• Description of the task:
Repeat exactly the lines from the first line of the records through the line containing "The starting design", and nothing more.

Records excerpted from a collection:
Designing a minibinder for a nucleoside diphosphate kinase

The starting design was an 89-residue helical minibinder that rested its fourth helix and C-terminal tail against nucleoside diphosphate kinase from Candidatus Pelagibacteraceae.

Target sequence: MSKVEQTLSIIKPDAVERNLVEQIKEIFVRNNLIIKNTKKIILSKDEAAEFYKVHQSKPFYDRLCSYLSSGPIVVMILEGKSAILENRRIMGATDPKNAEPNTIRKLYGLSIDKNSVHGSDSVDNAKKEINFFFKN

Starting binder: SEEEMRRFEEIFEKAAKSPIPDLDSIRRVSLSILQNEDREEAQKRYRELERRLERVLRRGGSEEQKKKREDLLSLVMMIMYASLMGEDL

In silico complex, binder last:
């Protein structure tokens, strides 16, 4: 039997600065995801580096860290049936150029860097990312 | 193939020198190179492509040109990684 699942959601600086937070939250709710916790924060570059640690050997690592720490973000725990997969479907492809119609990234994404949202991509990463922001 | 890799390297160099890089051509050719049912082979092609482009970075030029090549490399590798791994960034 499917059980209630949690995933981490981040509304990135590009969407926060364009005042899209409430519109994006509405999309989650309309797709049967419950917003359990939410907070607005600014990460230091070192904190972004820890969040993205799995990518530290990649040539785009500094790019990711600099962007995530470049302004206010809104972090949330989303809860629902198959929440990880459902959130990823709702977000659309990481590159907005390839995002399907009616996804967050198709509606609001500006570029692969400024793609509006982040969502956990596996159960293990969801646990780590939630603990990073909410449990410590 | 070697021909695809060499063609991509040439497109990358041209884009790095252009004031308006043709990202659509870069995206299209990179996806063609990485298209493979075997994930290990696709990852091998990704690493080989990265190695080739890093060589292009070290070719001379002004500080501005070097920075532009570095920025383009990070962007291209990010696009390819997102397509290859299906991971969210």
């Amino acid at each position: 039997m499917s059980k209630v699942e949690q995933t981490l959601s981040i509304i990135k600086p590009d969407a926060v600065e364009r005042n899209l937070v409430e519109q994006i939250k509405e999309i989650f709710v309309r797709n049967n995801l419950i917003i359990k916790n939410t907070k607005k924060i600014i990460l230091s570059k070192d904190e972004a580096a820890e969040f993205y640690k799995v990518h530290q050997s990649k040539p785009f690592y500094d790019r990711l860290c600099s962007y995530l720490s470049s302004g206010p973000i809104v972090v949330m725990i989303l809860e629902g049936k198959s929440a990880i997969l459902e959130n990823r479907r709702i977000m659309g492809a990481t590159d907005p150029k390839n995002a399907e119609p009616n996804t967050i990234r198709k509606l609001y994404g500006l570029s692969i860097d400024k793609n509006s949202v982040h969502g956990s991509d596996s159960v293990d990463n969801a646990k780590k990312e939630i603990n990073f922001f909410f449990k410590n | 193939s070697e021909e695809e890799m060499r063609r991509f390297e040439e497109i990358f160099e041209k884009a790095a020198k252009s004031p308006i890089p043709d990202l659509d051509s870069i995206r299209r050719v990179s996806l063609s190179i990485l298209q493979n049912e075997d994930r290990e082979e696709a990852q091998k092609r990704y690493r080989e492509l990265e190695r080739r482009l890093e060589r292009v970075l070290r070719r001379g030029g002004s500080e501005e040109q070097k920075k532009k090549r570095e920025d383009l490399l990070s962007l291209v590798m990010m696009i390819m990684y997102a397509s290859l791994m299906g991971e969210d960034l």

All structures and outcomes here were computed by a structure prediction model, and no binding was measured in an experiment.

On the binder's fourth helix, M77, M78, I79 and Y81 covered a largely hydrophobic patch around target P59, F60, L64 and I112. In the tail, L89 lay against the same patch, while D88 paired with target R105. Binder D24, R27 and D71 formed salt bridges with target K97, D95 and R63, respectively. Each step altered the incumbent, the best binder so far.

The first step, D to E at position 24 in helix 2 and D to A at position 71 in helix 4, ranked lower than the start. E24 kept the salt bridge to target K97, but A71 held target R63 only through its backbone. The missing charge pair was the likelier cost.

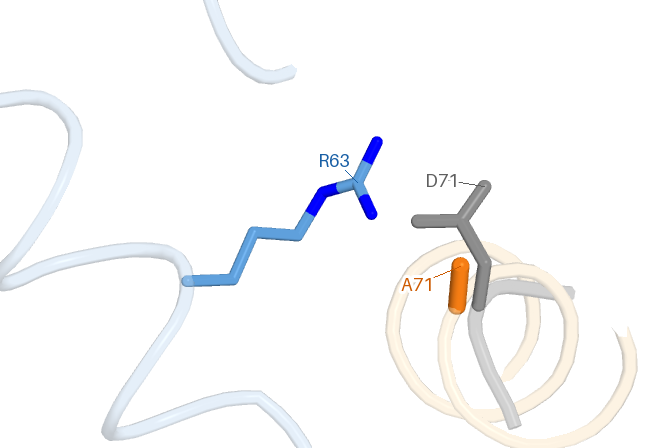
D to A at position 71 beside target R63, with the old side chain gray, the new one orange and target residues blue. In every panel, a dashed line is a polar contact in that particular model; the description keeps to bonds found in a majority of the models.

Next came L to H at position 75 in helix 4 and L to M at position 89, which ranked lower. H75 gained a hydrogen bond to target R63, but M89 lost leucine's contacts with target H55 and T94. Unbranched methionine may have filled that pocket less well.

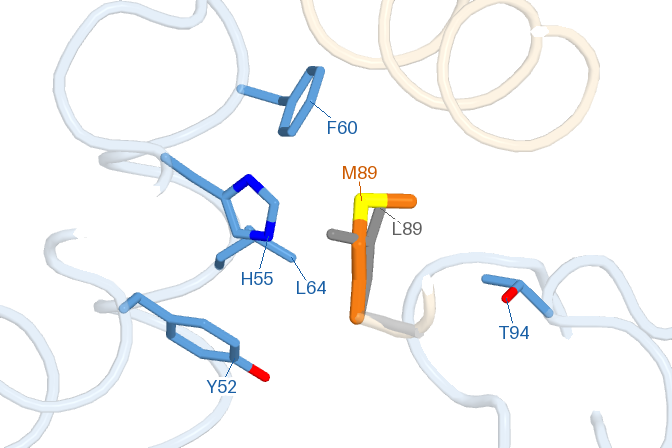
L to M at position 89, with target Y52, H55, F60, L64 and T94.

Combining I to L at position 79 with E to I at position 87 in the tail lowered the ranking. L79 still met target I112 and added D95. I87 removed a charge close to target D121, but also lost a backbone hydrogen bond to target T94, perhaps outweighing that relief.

• Response for this exercise:
Designing a minibinder for a nucleoside diphosphate kinase

The starting design was an 89-residue helical minibinder that rested its fourth helix and C-terminal tail against nucleoside diphosphate kinase from Candidatus Pelagibacteraceae.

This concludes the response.